A derivative action cannot be maintained except where the corporation or, in the event of insolvency or dissolution, its representative refuses to sue. As was said by the Court of Appeals in Isaac v. Marcus (258 N. Y. 257, 265), in a case where the Superintendent of Banks, in effect a statutory receiver, wished to maintain an action which had been previously brought by a stockholder: “ So long as the corporation was in existence, no stockholder had any derivative right of action for injury to the corporation until it appeared that those who controlled the corporation refused to or were unable to protect its rights. As part of his derivative cause of action a stockholder must allege and prove a demand upon the corporation or the futility of making such a demand. ‘ He should show to the satisfaction of the court that he has exhausted all the means within his reach to obtain, within the corporation itself, the redress of his grievances, or action in conformity to his wishes. He must make an earnest, not a simulated effort, with the managing body of the corporation, to induce remedial action on their part, and this must be made apparent to the court.’ [Hawes v. Oakland, 104 U. S. 460.] The managing body of the corporation no longer can control its action. The Superintendent of Banks stands in the place of the managing body. Even if the right of action conferred upon him is not exclusive and a stockholder may maintain an action based upon the misconduct of a corporate officer or director, he must still prove all the essentials of the cause *506of action vested in him. He has no grievance or derivative right of action until the corporation, acting through its managing body or the Superintendent of Banks, refuses to enforce the right of action vested in the corporation against those who despoil the corporation of its assets. He has not 1 exhausted all the means within his reach to obtain, within the corporation itself, the redress of his grievances, or action in conformity to his wishes ’ -until he has placed the Superintendent of Banks in a position which calls for a definite choice whether or not the liquidator of the bank shall institute the action ' vested in such corporation or in the stockholders or creditors thereof.’ ”
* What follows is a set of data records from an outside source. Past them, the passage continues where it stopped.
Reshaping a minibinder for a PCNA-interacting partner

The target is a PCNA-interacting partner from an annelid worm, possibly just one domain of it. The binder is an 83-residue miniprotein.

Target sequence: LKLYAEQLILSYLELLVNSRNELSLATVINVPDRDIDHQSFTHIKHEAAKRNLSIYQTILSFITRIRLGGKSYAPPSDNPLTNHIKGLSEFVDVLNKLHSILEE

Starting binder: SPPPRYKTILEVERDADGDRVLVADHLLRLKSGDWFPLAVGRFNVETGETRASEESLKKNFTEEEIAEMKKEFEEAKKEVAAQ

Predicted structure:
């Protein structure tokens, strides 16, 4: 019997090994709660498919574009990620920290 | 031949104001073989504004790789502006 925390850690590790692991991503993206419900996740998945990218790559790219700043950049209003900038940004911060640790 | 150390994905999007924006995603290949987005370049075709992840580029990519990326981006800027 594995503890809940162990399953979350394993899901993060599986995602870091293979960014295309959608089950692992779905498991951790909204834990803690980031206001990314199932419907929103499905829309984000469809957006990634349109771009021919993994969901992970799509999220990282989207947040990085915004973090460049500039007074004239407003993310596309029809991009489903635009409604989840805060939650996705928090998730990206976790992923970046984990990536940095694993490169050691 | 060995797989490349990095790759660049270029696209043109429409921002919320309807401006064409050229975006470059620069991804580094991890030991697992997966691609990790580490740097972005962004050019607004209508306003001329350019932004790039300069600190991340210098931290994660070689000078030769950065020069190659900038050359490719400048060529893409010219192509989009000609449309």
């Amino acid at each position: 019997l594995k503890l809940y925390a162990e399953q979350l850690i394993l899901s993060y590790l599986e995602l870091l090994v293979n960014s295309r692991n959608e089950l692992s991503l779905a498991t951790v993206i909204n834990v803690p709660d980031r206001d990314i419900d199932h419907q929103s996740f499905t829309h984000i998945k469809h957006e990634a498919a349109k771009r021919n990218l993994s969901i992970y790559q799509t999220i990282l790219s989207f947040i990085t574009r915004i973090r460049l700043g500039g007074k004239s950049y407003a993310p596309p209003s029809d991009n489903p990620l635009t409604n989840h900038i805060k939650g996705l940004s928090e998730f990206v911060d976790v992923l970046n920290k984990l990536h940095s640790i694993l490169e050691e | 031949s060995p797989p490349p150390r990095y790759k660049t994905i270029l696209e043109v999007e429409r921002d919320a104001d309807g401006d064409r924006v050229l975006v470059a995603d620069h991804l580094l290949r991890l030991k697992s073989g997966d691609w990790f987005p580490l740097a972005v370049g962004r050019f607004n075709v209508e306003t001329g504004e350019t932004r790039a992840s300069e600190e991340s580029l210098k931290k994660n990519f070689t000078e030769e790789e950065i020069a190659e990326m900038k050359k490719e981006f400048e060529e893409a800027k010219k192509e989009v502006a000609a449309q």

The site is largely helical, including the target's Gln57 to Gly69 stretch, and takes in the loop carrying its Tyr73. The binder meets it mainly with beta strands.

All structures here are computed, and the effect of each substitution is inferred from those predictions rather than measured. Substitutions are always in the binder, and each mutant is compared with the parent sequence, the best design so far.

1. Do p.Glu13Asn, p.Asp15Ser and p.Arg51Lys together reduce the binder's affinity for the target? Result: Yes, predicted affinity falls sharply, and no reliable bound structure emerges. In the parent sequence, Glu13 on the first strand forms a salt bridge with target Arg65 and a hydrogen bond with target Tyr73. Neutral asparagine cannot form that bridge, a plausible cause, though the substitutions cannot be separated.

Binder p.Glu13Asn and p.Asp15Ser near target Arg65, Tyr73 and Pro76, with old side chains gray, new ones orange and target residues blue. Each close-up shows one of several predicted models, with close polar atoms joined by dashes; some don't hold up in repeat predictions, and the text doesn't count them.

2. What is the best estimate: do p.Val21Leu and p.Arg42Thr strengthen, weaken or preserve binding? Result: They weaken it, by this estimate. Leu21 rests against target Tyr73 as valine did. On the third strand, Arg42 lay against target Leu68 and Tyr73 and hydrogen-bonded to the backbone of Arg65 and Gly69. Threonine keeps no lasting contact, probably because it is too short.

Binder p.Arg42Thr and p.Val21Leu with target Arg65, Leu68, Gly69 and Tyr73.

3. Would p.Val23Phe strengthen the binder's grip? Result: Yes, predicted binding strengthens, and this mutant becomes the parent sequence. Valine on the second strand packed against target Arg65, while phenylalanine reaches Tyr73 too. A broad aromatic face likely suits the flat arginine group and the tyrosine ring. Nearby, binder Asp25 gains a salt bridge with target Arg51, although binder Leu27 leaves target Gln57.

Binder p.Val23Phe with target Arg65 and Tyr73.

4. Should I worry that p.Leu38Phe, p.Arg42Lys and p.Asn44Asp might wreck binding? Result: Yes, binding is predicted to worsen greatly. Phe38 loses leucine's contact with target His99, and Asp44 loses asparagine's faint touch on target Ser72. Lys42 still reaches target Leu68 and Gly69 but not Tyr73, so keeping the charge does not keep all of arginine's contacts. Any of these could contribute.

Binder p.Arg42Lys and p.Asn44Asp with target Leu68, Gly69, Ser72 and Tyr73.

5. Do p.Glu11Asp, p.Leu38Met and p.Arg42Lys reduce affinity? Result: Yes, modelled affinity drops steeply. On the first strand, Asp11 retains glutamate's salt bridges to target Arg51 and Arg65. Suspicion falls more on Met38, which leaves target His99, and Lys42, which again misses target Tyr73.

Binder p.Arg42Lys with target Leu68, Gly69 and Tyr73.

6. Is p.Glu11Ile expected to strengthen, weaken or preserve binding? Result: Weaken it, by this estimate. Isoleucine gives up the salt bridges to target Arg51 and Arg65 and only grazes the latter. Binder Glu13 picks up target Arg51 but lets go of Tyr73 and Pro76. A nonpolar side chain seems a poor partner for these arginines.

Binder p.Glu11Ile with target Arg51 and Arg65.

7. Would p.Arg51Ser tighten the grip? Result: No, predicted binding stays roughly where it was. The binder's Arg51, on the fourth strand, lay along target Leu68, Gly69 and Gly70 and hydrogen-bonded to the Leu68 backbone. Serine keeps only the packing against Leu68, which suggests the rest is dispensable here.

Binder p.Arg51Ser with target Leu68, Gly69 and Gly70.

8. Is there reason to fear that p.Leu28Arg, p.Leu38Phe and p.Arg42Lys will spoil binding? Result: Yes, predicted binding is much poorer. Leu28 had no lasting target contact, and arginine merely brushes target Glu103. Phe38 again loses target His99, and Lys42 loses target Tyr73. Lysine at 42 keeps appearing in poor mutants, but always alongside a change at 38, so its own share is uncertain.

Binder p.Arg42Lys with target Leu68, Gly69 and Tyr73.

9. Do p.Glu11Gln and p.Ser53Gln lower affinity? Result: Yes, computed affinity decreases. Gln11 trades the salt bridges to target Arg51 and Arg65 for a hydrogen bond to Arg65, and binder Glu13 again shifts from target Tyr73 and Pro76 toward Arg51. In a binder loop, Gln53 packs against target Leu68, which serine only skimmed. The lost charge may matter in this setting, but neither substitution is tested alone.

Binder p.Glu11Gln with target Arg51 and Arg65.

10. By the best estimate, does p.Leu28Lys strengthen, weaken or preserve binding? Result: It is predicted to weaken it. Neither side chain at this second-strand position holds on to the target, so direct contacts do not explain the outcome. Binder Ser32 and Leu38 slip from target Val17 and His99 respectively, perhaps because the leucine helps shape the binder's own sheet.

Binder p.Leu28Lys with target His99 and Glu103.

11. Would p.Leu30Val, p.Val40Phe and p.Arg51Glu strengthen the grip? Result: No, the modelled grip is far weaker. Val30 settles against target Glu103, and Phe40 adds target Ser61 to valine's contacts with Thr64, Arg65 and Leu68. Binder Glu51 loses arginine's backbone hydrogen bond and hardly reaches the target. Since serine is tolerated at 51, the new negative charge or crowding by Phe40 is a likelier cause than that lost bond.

In the present case the representative of the corporation has indicated a desire to prosecute the claim. Under such circumstances it was improper to bring him in as a party defendant to continue a derivative action when he wishes personally to prosecute the action. In this particular case the court never had jurisdiction over the corporation and certainly the action cannot be continued by adding as a party defendant one who should be and is willing to be the plaintiff. |
The order should be reversed, with twenty dollars costs and disbursements, and the motion denied.
Martin, P. J.,'O’Malley, Glennon and Untermyer, JJ., concur.
Order unanimously reversed, with twenty dollars costs and disbursements against the defendant-respondent, and the motion denied.